| Instructions to follow |
Your task is to repeat exactly the lines below between the line holding "D86M laid onto" and the line holding "Client: Next, N8Q", inclusive, and only those.

:: Dataset records

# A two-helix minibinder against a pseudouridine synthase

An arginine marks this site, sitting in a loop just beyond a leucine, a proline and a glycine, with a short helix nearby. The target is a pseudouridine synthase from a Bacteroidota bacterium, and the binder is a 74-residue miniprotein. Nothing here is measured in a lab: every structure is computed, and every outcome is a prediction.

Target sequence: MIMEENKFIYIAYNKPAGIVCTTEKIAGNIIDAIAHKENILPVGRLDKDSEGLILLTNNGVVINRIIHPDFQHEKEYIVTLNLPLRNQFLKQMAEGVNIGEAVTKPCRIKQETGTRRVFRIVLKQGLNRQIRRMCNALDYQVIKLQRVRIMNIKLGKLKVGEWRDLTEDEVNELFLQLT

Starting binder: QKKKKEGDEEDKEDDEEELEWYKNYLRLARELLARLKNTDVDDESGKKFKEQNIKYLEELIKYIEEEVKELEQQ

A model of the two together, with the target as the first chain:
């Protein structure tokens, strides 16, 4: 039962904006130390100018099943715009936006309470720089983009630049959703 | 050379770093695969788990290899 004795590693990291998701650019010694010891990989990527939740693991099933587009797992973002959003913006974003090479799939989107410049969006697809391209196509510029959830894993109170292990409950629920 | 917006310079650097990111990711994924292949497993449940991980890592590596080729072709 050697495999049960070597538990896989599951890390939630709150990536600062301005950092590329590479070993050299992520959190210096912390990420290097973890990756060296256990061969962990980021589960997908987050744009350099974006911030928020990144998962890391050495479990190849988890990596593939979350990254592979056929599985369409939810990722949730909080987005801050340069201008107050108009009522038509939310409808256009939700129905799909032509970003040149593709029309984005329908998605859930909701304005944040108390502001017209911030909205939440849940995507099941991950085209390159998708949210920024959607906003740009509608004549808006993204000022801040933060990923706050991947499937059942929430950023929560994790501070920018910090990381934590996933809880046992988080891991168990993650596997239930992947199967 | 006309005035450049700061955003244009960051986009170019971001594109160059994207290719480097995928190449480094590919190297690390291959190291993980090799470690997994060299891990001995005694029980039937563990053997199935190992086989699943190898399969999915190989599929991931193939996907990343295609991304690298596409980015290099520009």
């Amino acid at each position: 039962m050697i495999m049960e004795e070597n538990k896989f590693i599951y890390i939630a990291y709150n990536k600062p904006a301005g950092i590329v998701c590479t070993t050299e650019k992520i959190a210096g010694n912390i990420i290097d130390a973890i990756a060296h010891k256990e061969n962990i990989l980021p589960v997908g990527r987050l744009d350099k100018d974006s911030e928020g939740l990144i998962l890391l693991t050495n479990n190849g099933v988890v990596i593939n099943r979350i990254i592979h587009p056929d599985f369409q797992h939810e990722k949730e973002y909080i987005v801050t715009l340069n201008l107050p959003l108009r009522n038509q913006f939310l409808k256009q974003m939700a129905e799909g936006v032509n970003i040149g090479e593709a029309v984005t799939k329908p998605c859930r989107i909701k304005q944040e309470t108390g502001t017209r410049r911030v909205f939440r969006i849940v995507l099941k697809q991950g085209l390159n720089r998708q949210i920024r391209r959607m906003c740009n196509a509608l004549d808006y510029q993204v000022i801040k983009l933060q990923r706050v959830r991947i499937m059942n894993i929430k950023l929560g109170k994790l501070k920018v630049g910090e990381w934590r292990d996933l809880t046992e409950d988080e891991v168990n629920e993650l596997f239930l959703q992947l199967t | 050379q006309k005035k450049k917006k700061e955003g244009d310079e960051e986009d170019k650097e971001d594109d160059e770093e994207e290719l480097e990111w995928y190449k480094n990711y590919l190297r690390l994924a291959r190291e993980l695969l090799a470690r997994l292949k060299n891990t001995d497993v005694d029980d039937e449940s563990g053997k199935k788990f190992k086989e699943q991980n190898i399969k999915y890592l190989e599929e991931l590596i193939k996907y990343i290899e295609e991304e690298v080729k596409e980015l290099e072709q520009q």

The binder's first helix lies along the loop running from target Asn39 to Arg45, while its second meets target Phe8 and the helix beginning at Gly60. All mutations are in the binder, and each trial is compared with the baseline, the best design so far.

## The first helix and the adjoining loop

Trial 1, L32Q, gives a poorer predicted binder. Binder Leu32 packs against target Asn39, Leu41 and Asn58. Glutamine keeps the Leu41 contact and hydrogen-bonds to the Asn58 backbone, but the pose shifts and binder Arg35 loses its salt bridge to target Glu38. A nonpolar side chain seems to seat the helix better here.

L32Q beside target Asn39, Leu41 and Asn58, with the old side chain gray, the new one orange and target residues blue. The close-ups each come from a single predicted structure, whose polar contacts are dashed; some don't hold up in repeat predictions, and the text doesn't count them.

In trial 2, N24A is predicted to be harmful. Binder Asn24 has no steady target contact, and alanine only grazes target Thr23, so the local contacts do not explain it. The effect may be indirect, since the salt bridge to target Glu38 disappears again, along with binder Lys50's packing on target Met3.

::::
:: Dataset records

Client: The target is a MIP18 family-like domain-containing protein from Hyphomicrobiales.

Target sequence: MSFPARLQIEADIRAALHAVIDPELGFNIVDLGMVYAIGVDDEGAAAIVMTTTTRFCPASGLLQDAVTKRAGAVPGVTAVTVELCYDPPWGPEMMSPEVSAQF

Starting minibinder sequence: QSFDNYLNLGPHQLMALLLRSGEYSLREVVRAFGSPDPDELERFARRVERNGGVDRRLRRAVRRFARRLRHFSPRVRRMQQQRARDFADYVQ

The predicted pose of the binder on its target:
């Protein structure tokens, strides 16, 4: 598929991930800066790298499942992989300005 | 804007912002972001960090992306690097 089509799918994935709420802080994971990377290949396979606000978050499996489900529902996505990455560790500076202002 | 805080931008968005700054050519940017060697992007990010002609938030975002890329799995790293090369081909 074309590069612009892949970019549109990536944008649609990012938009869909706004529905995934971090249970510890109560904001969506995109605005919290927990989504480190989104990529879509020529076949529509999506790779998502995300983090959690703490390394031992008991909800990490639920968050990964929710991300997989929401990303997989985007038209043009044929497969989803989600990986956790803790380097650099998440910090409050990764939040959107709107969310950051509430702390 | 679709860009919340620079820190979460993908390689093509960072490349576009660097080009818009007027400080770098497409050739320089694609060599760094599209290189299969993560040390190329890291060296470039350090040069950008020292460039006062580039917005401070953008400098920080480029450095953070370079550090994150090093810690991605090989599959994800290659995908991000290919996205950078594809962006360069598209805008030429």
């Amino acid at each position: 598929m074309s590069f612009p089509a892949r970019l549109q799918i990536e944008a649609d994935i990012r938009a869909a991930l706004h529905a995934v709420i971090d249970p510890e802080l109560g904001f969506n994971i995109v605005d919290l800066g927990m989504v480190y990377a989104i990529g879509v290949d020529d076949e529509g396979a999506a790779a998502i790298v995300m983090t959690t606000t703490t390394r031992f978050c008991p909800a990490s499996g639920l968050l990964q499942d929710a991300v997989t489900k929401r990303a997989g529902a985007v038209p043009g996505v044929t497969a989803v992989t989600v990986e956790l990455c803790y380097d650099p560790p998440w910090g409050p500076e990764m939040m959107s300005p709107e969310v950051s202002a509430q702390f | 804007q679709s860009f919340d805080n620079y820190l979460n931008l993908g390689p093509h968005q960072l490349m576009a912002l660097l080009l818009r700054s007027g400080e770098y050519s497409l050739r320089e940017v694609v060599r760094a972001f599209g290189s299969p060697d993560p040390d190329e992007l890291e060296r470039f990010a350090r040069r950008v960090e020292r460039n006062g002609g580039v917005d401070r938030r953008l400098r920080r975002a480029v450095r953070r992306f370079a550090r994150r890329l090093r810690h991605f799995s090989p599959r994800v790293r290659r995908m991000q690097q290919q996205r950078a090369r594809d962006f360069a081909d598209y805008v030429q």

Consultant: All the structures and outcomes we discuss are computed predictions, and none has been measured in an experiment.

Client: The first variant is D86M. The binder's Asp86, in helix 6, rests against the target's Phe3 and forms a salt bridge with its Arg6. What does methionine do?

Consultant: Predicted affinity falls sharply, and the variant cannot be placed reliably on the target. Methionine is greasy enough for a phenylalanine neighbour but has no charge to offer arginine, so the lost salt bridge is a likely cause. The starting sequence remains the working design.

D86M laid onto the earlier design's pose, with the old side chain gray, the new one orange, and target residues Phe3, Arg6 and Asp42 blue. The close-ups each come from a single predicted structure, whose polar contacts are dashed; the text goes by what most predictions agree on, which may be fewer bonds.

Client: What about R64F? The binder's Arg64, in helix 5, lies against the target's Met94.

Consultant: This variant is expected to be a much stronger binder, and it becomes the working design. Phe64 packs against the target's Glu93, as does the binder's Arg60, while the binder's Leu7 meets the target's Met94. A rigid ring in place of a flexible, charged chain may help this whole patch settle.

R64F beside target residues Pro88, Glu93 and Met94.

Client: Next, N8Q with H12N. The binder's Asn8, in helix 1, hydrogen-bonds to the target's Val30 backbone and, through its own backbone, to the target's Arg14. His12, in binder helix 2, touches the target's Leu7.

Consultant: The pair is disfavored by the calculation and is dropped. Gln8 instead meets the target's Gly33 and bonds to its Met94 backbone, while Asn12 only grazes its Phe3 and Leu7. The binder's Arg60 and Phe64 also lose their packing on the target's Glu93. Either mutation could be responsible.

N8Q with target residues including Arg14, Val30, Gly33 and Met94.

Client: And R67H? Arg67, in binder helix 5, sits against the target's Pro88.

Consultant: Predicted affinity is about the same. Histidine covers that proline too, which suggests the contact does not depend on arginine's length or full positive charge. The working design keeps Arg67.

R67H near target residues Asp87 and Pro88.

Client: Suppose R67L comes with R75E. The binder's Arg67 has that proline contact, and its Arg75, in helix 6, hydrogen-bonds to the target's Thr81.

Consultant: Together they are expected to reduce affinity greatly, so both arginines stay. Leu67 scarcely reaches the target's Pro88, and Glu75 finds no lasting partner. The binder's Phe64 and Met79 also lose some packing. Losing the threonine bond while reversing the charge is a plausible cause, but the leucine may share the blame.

::::

| Answer space |
D86M laid onto the earlier design's pose, with the old side chain gray, the new one orange, and target residues Phe3, Arg6 and Asp42 blue. The close-ups each come from a single predicted structure, whose polar contacts are dashed; the text goes by what most predictions agree on, which may be fewer bonds.

Client: What about R64F? The binder's Arg64, in helix 5, lies against the target's Met94.

Consultant: This variant is expected to be a much stronger binder, and it becomes the working design. Phe64 packs against the target's Glu93, as does the binder's Arg60, while the binder's Leu7 meets the target's Met94. A rigid ring in place of a flexible, charged chain may help this whole patch settle.

R64F beside target residues Pro88, Glu93 and Met94.

Client: Next, N8Q with H12N. The binder's Asn8, in helix 1, hydrogen-bonds to the target's Val30 backbone and, through its own backbone, to the target's Arg14. His12, in binder helix 2, touches the target's Leu7.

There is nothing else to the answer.